(Problem details):
In the entries that follow, find the line containing "4. What happens"; from there, copy every line exactly through the line containing "E26L next to target R75 and V76.".

(Entries taken from a collection):

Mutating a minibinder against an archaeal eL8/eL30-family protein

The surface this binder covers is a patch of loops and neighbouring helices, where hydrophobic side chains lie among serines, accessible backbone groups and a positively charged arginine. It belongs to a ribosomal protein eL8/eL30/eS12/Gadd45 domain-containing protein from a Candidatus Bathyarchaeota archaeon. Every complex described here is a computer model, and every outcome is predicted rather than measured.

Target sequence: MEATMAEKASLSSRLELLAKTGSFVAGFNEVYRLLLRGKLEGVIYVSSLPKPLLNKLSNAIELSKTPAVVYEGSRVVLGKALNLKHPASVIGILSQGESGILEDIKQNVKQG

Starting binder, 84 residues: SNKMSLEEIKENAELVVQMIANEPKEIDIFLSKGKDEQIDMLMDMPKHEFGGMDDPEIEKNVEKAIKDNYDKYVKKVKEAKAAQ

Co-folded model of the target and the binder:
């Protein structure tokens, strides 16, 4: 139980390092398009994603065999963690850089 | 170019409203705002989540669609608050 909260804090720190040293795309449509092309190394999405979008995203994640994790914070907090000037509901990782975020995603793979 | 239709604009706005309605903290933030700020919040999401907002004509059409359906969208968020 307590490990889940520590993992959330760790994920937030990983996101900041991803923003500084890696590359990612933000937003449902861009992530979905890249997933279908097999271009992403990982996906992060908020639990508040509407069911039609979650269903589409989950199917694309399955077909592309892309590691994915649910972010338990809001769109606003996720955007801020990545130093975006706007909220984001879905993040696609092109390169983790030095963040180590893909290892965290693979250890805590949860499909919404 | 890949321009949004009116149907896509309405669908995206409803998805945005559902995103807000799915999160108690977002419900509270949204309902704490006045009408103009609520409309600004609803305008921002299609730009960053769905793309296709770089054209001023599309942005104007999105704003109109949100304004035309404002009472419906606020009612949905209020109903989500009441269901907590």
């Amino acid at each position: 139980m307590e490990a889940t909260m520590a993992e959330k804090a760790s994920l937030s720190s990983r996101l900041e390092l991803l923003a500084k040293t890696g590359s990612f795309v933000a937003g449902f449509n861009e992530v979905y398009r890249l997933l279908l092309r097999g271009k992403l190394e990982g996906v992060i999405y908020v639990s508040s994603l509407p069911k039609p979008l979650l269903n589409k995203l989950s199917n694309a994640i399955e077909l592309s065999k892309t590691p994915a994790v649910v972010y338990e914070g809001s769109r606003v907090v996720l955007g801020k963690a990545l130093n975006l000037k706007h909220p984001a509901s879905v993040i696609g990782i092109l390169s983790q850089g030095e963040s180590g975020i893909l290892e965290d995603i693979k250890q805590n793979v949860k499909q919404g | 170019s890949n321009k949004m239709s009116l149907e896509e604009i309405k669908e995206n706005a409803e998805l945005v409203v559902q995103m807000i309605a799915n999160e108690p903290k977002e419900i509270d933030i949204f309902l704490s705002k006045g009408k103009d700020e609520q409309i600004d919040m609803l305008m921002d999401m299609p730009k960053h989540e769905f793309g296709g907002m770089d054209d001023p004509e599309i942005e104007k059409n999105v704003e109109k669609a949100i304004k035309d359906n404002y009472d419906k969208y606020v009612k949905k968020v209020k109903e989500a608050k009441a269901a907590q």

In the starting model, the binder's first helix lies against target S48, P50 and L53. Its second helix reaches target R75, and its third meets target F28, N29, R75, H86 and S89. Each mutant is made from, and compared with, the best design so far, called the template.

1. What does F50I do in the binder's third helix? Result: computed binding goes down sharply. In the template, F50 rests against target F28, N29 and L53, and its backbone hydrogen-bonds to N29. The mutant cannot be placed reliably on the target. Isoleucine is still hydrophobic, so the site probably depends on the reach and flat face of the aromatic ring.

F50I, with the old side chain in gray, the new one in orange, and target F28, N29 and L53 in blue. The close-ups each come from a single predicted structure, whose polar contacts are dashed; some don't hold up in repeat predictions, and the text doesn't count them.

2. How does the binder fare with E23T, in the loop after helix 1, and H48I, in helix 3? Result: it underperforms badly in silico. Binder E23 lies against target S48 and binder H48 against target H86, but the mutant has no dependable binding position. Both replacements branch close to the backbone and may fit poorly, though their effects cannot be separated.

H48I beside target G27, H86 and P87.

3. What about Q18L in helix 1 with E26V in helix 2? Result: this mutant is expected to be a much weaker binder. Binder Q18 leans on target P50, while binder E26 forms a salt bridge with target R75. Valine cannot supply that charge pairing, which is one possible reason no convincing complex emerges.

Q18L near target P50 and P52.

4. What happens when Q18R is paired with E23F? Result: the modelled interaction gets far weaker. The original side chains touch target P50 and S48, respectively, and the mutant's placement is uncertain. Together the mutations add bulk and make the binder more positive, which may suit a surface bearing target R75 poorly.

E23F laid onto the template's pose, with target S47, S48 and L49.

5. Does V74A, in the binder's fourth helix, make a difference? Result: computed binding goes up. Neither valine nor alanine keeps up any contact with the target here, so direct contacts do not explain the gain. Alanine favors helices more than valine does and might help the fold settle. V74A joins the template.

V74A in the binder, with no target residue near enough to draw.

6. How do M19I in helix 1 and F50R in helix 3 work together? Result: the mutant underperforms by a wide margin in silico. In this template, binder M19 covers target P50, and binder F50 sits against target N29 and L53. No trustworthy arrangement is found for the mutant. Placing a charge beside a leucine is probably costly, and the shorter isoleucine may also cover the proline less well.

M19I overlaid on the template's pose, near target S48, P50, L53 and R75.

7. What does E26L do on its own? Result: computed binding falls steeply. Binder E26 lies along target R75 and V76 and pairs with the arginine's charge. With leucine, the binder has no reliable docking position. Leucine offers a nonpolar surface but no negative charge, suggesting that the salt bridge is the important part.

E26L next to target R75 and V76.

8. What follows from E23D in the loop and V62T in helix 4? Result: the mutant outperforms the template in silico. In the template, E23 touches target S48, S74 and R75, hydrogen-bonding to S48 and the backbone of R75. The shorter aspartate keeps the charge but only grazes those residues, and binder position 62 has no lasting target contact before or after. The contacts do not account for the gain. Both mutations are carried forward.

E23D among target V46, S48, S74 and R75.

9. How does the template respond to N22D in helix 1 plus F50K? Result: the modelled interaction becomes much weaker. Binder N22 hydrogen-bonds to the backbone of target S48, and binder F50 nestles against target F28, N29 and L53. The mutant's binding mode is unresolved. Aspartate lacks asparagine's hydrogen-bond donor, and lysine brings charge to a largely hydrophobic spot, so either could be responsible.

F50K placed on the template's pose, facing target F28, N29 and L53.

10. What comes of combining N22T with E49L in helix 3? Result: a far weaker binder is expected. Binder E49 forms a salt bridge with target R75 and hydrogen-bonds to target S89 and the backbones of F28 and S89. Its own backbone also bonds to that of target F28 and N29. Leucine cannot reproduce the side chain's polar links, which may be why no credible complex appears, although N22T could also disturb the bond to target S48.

(Answer to the problem):
4. What happens when Q18R is paired with E23F? Result: the modelled interaction gets far weaker. The original side chains touch target P50 and S48, respectively, and the mutant's placement is uncertain. Together the mutations add bulk and make the binder more positive, which may suit a surface bearing target R75 poorly.

E23F laid onto the template's pose, with target S47, S48 and L49.

5. Does V74A, in the binder's fourth helix, make a difference? Result: computed binding goes up. Neither valine nor alanine keeps up any contact with the target here, so direct contacts do not explain the gain. Alanine favors helices more than valine does and might help the fold settle. V74A joins the template.

V74A in the binder, with no target residue near enough to draw.

6. How do M19I in helix 1 and F50R in helix 3 work together? Result: the mutant underperforms by a wide margin in silico. In this template, binder M19 covers target P50, and binder F50 sits against target N29 and L53. No trustworthy arrangement is found for the mutant. Placing a charge beside a leucine is probably costly, and the shorter isoleucine may also cover the proline less well.

M19I overlaid on the template's pose, near target S48, P50, L53 and R75.

7. What does E26L do on its own? Result: computed binding falls steeply. Binder E26 lies along target R75 and V76 and pairs with the arginine's charge. With leucine, the binder has no reliable docking position. Leucine offers a nonpolar surface but no negative charge, suggesting that the salt bridge is the important part.

E26L next to target R75 and V76.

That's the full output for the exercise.